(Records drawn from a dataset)
+ + +

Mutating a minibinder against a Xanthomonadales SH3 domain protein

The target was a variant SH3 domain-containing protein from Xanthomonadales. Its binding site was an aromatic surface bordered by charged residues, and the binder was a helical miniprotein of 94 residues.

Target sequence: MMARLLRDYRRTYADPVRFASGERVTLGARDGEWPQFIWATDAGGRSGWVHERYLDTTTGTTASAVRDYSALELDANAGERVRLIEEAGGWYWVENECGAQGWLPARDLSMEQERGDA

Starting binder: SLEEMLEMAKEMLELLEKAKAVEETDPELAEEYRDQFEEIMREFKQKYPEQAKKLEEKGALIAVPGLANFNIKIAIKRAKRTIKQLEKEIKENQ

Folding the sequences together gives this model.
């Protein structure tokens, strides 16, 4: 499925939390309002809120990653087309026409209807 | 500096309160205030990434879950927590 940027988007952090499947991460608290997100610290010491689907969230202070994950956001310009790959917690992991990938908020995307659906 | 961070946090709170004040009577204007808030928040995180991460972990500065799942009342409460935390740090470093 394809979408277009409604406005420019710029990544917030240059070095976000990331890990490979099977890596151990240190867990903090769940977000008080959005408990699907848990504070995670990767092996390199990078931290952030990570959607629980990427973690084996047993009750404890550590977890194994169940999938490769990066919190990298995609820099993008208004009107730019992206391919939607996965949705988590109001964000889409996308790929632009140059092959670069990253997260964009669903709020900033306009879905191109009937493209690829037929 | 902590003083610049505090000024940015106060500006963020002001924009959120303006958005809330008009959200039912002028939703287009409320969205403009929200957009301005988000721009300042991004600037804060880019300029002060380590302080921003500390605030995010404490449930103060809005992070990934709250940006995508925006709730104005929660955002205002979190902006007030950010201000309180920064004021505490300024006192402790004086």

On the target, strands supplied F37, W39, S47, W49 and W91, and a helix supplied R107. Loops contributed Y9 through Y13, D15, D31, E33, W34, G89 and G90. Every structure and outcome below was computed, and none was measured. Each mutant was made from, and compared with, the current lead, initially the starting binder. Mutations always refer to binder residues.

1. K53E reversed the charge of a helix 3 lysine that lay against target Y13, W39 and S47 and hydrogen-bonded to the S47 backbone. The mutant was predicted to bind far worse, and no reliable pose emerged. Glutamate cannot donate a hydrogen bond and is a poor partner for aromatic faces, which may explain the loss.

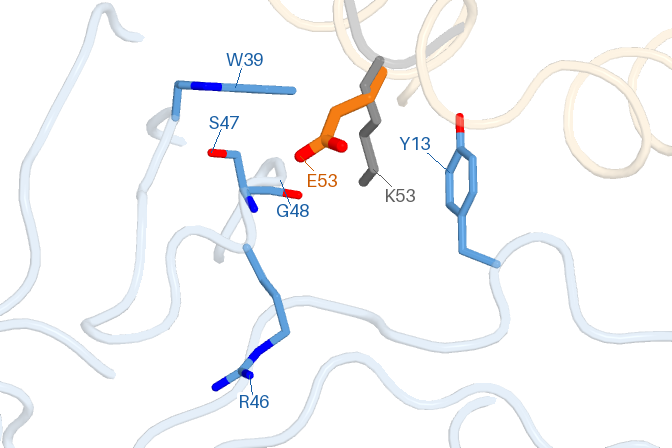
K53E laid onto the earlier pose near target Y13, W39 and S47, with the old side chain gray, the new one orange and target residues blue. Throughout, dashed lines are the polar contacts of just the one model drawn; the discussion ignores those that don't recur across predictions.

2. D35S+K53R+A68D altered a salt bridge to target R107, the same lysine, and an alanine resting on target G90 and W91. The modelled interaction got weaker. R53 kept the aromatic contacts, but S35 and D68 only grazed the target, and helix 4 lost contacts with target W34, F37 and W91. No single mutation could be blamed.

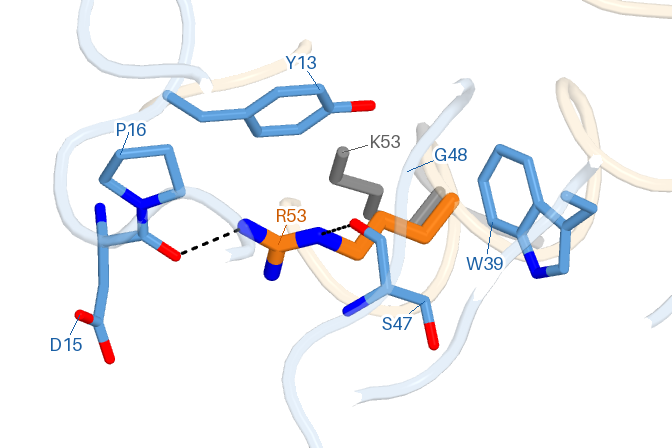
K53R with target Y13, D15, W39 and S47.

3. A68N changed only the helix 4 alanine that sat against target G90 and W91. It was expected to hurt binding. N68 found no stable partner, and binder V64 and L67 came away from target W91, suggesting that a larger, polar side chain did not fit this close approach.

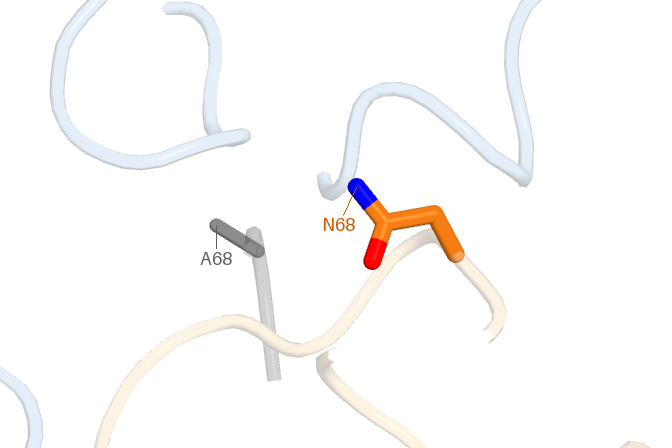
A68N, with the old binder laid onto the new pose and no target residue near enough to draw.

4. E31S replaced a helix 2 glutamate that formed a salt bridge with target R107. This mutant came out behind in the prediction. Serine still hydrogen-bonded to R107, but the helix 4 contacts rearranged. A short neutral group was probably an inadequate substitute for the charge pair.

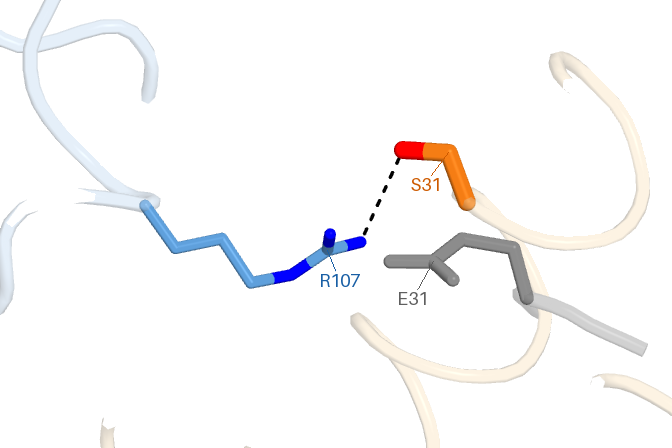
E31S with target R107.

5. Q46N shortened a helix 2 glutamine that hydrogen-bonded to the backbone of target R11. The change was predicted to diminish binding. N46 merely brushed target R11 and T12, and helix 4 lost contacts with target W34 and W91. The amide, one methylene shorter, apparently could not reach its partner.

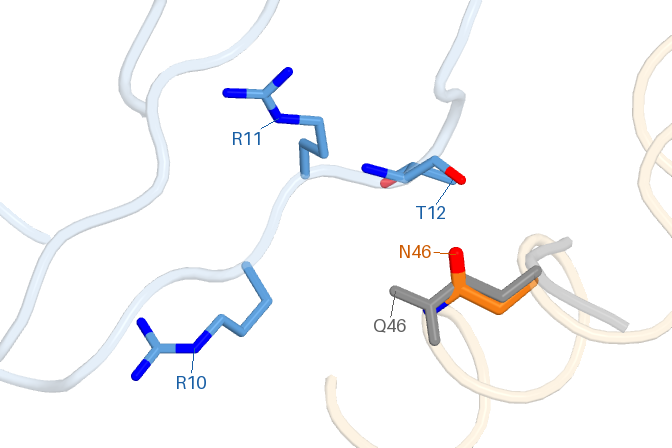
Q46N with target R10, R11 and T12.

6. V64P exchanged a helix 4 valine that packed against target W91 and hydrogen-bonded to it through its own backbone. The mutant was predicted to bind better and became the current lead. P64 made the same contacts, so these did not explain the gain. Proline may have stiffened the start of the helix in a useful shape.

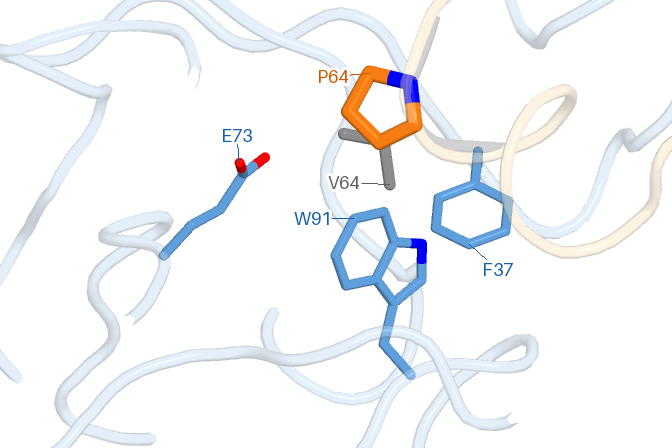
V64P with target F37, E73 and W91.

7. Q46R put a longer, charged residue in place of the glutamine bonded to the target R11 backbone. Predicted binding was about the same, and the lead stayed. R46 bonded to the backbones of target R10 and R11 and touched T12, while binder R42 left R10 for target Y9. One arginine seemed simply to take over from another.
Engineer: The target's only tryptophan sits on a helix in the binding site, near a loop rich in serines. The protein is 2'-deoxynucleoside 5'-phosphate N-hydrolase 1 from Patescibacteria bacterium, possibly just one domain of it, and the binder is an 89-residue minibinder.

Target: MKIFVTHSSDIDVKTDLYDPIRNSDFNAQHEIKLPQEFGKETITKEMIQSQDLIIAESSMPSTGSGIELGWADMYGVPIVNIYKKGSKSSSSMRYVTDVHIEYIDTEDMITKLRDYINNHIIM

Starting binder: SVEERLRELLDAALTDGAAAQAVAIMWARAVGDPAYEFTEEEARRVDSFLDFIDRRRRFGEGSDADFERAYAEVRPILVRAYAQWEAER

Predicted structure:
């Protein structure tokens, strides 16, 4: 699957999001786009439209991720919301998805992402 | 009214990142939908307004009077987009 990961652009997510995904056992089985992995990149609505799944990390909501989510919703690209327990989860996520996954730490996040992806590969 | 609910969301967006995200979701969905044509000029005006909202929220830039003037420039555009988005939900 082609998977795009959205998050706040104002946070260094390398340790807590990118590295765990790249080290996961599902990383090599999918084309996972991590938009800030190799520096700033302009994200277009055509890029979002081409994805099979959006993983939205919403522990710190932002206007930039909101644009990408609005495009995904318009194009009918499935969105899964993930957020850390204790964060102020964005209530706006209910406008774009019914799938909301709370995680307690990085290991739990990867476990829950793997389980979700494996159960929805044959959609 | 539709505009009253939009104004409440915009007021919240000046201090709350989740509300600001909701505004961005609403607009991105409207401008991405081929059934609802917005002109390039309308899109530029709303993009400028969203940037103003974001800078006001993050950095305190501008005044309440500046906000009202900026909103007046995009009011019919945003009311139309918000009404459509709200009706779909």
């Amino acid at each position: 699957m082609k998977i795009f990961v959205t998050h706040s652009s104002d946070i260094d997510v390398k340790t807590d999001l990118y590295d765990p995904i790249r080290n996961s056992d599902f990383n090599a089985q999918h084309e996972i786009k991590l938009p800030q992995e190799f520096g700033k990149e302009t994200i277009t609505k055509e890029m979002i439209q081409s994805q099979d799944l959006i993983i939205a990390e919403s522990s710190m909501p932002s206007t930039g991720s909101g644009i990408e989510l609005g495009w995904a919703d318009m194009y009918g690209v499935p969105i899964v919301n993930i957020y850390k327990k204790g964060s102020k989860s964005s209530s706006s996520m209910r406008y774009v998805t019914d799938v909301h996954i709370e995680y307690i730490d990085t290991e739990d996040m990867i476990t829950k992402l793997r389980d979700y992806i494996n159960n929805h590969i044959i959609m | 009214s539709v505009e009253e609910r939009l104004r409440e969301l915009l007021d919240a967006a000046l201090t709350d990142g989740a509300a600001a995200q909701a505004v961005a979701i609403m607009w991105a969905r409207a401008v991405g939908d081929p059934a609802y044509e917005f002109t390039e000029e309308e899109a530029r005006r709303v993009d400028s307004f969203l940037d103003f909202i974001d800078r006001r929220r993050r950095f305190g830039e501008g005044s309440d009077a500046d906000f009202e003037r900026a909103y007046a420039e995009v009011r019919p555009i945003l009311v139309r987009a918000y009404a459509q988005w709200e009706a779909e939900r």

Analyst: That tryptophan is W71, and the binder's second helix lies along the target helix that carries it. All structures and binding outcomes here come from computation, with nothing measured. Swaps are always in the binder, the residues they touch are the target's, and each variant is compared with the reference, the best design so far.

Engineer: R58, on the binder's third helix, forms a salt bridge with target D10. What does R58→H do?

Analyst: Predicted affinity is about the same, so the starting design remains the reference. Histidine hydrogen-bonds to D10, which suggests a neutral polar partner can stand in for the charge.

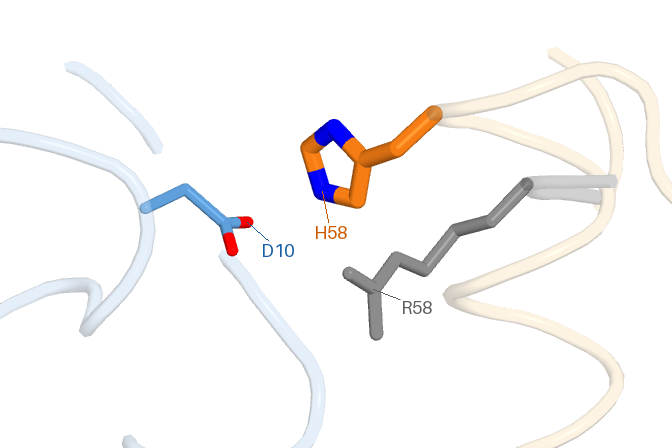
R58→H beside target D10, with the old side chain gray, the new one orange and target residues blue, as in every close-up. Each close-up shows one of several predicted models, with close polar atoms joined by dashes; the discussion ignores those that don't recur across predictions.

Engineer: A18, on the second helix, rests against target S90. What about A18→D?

+ + +

▶ [DIRECTIONS FOR THIS TASK]: Every line from the one containing "Analyst: Predicted affinity" through the end of the records is to be returned exactly, and those lines alone; pictures are dropped.

▶ [ANSWER SPACE]:
Analyst: Predicted affinity is about the same, so the starting design remains the reference. Histidine hydrogen-bonds to D10, which suggests a neutral polar partner can stand in for the charge.

R58→H beside target D10, with the old side chain gray, the new one orange and target residues blue, as in every close-up. Each close-up shows one of several predicted models, with close polar atoms joined by dashes; the discussion ignores those that don't recur across predictions.

Engineer: A18, on the second helix, rests against target S90. What about A18→D?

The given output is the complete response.